Square Coins一个DP问题分析

问题描述：

People in Silverland use square coins. Not only they have square shapes but also their values are square numbers. Coins with values of all square numbers up to 289 (=17 ²), i.e., 1-credit coins, 4-credit coins, 9-credit coins, ..., and 289-credit coins, are available in Silverland.

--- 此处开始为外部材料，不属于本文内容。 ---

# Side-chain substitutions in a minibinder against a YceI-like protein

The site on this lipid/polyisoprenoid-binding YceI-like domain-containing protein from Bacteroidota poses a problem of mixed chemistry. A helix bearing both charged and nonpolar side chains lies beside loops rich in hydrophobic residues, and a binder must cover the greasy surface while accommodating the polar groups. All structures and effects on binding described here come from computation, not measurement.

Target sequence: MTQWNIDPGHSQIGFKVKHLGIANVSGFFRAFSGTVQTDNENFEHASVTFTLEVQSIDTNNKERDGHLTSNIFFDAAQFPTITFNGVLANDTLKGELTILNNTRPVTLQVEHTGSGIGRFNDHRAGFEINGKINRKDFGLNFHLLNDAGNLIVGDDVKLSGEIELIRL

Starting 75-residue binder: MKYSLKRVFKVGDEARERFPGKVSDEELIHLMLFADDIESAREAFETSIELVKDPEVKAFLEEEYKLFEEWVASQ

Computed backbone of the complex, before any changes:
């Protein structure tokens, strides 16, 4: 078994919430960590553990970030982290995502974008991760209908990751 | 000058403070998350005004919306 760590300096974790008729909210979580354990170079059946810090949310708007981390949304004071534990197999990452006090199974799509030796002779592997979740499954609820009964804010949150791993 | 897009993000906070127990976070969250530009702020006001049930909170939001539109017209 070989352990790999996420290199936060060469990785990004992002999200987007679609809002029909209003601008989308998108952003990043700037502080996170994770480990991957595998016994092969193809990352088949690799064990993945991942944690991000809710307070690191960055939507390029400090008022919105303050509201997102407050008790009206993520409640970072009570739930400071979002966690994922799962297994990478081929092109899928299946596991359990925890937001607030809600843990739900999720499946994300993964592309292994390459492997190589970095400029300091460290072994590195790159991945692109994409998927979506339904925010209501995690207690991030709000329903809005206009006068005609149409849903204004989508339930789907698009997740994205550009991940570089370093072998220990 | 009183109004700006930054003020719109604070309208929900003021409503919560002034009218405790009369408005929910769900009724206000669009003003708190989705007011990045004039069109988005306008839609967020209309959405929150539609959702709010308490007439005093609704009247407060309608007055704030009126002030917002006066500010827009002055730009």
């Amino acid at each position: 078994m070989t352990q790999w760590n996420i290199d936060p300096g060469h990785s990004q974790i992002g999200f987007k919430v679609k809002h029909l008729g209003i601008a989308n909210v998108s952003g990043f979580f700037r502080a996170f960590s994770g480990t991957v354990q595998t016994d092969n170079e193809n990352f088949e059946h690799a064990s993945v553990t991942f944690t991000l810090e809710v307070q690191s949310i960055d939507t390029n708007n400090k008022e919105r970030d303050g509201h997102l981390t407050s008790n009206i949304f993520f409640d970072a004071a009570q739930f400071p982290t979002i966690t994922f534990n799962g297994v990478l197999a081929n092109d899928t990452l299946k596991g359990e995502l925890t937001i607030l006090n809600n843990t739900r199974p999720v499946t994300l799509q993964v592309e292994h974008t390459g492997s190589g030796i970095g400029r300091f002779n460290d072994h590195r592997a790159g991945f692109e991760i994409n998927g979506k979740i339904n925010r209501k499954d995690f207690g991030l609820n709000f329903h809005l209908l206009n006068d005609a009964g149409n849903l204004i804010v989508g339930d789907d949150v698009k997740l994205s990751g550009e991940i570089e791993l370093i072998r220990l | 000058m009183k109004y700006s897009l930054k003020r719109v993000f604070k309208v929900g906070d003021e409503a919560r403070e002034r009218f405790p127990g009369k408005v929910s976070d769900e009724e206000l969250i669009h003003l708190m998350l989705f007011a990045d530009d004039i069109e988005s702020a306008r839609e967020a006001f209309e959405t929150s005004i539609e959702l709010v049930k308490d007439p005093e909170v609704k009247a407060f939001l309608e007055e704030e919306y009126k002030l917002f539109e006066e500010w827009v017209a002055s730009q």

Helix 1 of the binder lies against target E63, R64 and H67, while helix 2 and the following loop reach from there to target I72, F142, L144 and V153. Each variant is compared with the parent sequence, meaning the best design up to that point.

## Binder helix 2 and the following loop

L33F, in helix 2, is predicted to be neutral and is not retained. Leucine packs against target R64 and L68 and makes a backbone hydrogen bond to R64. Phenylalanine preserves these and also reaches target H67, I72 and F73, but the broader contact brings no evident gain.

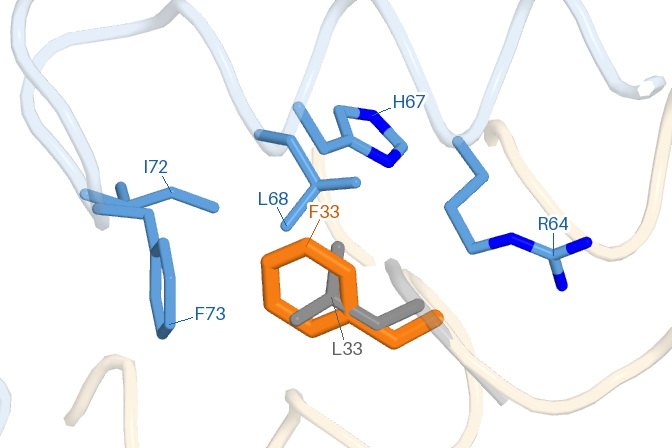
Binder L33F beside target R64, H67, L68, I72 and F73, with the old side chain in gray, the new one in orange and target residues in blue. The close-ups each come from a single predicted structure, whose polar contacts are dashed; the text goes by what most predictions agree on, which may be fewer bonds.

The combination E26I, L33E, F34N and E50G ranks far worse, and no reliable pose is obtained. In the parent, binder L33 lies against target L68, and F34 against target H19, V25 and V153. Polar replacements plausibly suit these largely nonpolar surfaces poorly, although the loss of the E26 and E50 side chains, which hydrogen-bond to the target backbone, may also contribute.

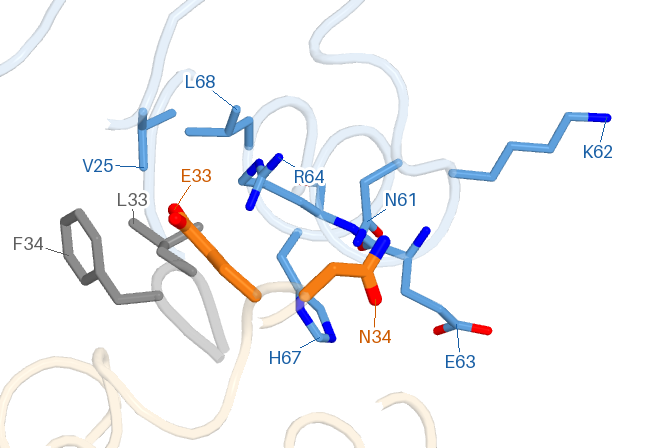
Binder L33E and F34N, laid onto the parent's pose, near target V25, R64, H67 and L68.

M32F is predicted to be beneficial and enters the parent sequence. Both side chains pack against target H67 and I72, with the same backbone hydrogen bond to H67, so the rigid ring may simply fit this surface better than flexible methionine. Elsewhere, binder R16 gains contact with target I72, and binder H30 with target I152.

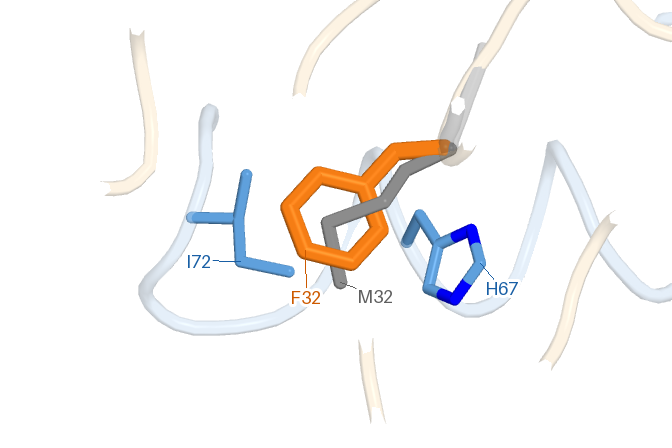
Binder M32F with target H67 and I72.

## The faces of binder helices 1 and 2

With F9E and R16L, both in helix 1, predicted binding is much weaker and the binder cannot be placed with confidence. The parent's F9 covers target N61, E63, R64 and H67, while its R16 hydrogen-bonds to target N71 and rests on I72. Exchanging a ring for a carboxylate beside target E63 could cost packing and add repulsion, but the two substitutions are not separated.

There are four combinations of coins to pay ten credits:

ten 1-credit coins,
one 4-credit coin and six 1-credit coins,
two 4-credit coins and two 1-credit coins, and
one 9-credit coin and one 1-credit coin.

Your mission is to count the number of ways to pay a given amount using coins of Silverland.

Input

The input consists of lines each containing an integer meaning an amount to be paid, followed by a line containing a zero. You may assume that all the amounts are positive and less than 300.

Output

For each of the given amount, one line containing a single integer representing the number of combinations of coins should be output. No other characters should appear in the output.

Sample Input

2
10
30
0

Sample Output

1
4
27

问题分析：

这个问题是个典型的动态规划问题，从底往上推就行了。
这个问题的关键是建立递推式：
二维数组w，其中w[i][j]代表使用<=i*i的币值的钱币来付款j元钱的的可能的方法数
这样我们对w[i][j]来构造递推式：
w[i][j] = sum { w[i-1][j-k*i*i] } 其中k=0,1,... j-k*i*i >= 0
这个个含义是使用<=i*i的币值的钱币付j元钱的方法数，就是我用0...k个i*i币值来
替换掉以前用<=(i-1)*(i-1)币值的等额的钱 来付j元钱的方法数。而用i*i替换出等
额钱的方法数，其实就是用<=(i-1)*(i-1)币值的钱来付j-k*i*i的方法数。
理解这个公式也就很容易理解代码了。

cpp 代码

#include<iostream></iostream>
using namespace std;

int w[18][301];

void NumOfMethod(){
     int i,j,k;
    /*初始化w的值，用<=1币值显然有一种方法，j=0初始化为1的原因是，
      w[i][j] += w[i-1][j-k*i*i]，如果j-k*i*i == 0,即用k个币值为
      i*i的硬币恰好可以替换所有的所有的硬币来支付，这个方法数是1而不是0，
      这比较特殊，与用<=(i-1)*(i-1)币值的钱来付j-k*i*i的方法数不相等*/

    for(i = 1; i < 18; i++)
        for(j = 0; j < 301; j++){
           if(i == 1 || j == 0)
               w[i][j] = 1;
           else
               w[i][j] = 0;
        }
    //下面就是从底往上推的一个过程了:
    for(i = 2; i < 18; i++)
        for(j = 1; j < 301; j++)
            for(k = 0; j-k*i*i >= 0; k++)
                w[i][j] += w[i-1][j-k*i*i];

}
int main(){
    int n;
    NumOfMethod();
    while(cin>>n,n){
      cout << w[17][n] << endl;
    }
    return 0;
}

 

     当然如果想节省空间可以用两个一维的数组交替使用来替换掉w那个二维数组。